Abstract

Foundational models for digital pathology promise to accelerate and improve diagnostic accuracy, but their capacity to identify disease-defining features in uncommon conditions remains largely untested. The ~3400 patients in the United States who receive lung transplantation undergo routine biopsies of the donor lung in the first year after transplantation to detect subclinical acute rejection. Acute cellular rejection (ACR) after lung transplantation is diagnosed using transbronchial biopsies, but focal histologic changes and spatial heterogeneity limit diagnostic reproducibility. Here, we applied a foundation model-augmented multiple instance learning approach to 1,558 whole-slide images from 632 biopsies across 197 lung transplant recipients.

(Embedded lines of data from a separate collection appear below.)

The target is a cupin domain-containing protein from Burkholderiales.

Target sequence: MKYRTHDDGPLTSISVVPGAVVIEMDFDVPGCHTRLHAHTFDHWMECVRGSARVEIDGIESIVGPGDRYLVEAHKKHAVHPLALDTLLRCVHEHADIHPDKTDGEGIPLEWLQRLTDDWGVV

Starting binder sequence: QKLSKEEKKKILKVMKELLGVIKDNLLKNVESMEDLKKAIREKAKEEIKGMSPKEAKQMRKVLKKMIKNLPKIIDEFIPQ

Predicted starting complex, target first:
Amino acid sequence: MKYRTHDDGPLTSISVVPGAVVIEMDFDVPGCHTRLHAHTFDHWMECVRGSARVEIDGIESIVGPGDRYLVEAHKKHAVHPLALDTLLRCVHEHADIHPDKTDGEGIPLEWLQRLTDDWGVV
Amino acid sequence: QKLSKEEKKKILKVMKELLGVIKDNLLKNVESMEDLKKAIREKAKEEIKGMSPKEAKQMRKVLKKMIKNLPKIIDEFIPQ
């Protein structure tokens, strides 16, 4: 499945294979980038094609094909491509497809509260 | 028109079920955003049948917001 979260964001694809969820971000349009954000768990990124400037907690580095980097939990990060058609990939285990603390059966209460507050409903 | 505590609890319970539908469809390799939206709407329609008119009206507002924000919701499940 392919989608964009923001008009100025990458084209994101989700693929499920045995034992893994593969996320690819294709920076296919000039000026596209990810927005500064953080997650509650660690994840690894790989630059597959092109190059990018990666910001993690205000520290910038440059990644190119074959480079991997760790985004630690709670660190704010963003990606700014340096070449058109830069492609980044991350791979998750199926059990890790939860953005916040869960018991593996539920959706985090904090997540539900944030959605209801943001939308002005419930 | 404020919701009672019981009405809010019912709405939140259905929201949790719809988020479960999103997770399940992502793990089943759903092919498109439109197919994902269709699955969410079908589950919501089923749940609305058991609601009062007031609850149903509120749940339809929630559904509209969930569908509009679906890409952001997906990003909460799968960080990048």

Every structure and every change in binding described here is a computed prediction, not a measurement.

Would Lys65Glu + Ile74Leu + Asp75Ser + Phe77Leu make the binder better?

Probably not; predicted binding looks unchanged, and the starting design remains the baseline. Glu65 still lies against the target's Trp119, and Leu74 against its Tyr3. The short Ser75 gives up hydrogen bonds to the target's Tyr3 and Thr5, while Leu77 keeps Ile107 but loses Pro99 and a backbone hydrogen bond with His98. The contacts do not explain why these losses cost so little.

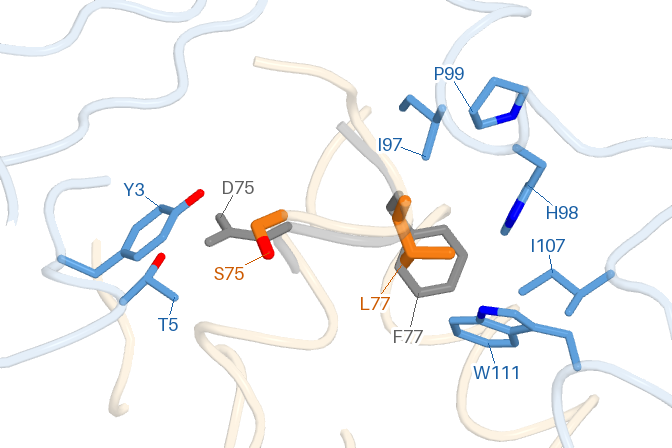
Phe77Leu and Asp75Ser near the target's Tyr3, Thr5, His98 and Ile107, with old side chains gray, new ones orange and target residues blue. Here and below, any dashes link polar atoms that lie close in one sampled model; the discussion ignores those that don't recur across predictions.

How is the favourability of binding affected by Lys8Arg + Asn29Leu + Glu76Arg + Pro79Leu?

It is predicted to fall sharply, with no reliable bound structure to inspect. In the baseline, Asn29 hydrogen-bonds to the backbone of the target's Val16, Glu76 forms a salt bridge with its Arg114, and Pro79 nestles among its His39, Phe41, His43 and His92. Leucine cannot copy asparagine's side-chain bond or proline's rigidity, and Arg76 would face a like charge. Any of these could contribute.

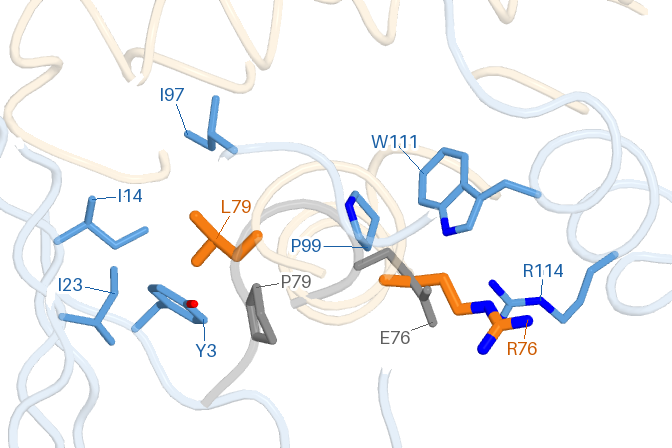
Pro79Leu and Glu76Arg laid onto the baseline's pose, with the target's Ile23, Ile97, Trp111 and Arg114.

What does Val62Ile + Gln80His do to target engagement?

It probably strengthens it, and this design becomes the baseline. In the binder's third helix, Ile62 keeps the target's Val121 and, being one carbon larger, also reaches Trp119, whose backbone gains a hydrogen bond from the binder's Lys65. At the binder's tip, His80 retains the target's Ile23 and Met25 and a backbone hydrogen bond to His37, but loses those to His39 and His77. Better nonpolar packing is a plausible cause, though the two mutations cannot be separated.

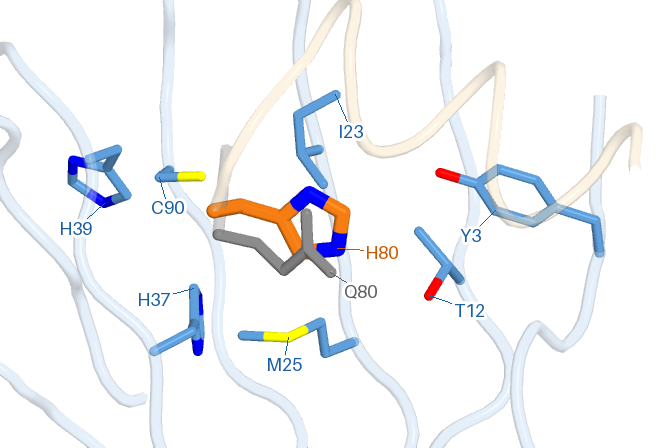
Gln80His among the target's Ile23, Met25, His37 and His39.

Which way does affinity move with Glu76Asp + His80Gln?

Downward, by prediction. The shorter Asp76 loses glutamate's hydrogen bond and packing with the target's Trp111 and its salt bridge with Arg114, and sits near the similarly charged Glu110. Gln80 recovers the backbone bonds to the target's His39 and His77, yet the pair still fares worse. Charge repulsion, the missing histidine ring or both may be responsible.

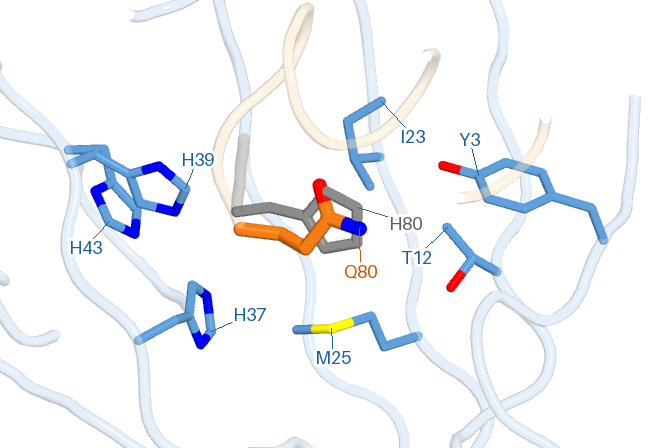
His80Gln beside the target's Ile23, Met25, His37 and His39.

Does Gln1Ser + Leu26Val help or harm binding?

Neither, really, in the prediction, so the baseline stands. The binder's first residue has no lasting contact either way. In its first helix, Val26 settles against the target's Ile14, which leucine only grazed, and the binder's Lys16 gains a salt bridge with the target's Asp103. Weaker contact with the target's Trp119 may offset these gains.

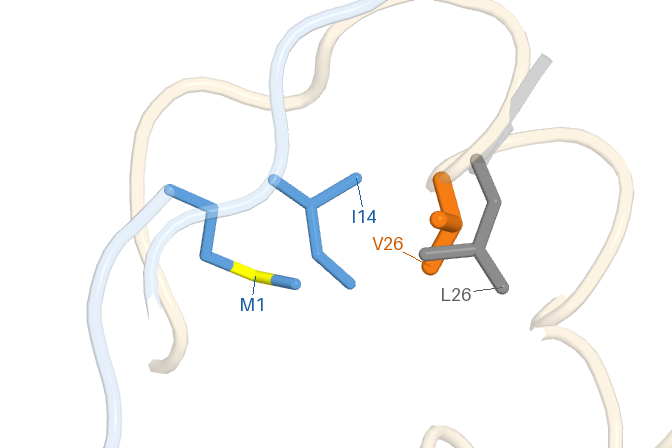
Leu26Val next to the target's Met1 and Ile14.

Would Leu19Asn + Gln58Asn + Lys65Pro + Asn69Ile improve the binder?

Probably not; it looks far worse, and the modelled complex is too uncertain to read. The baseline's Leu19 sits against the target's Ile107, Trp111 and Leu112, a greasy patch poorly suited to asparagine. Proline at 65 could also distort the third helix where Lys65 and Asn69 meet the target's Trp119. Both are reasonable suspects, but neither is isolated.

The model accurately classified ACR (PR-AUC=0.89) and identified tissue neighborhoods predictive of graft outcomes. Attention-based interpretability revealed peribronchial lymphoid aggregates distinct from canonical perivascular infiltrates. Inflammatory bronchial and alveolar tissue patterns were associated with higher CLAD incidence among five-year survivors. Spatial transcriptomics confirmed these aggregates contain B cells, T cells, and CXCL9/10-expressing macrophages with tertiary lymphoid structure markers. Single-cell profiling of bronchoalveolar lavage identified similar CXCL9/10-expressing macrophage populations, spanning tissue and alveolar compartments. Multi-omics factor analysis linked a macrophage-T-cell cytokine axis to concurrent ACR. These findings reveal macrophage-driven chemokine production as an organizing feature of rejection biology across anatomical compartments, suggesting alternative therapeutic targets beyond current T cell-directed immunosuppression.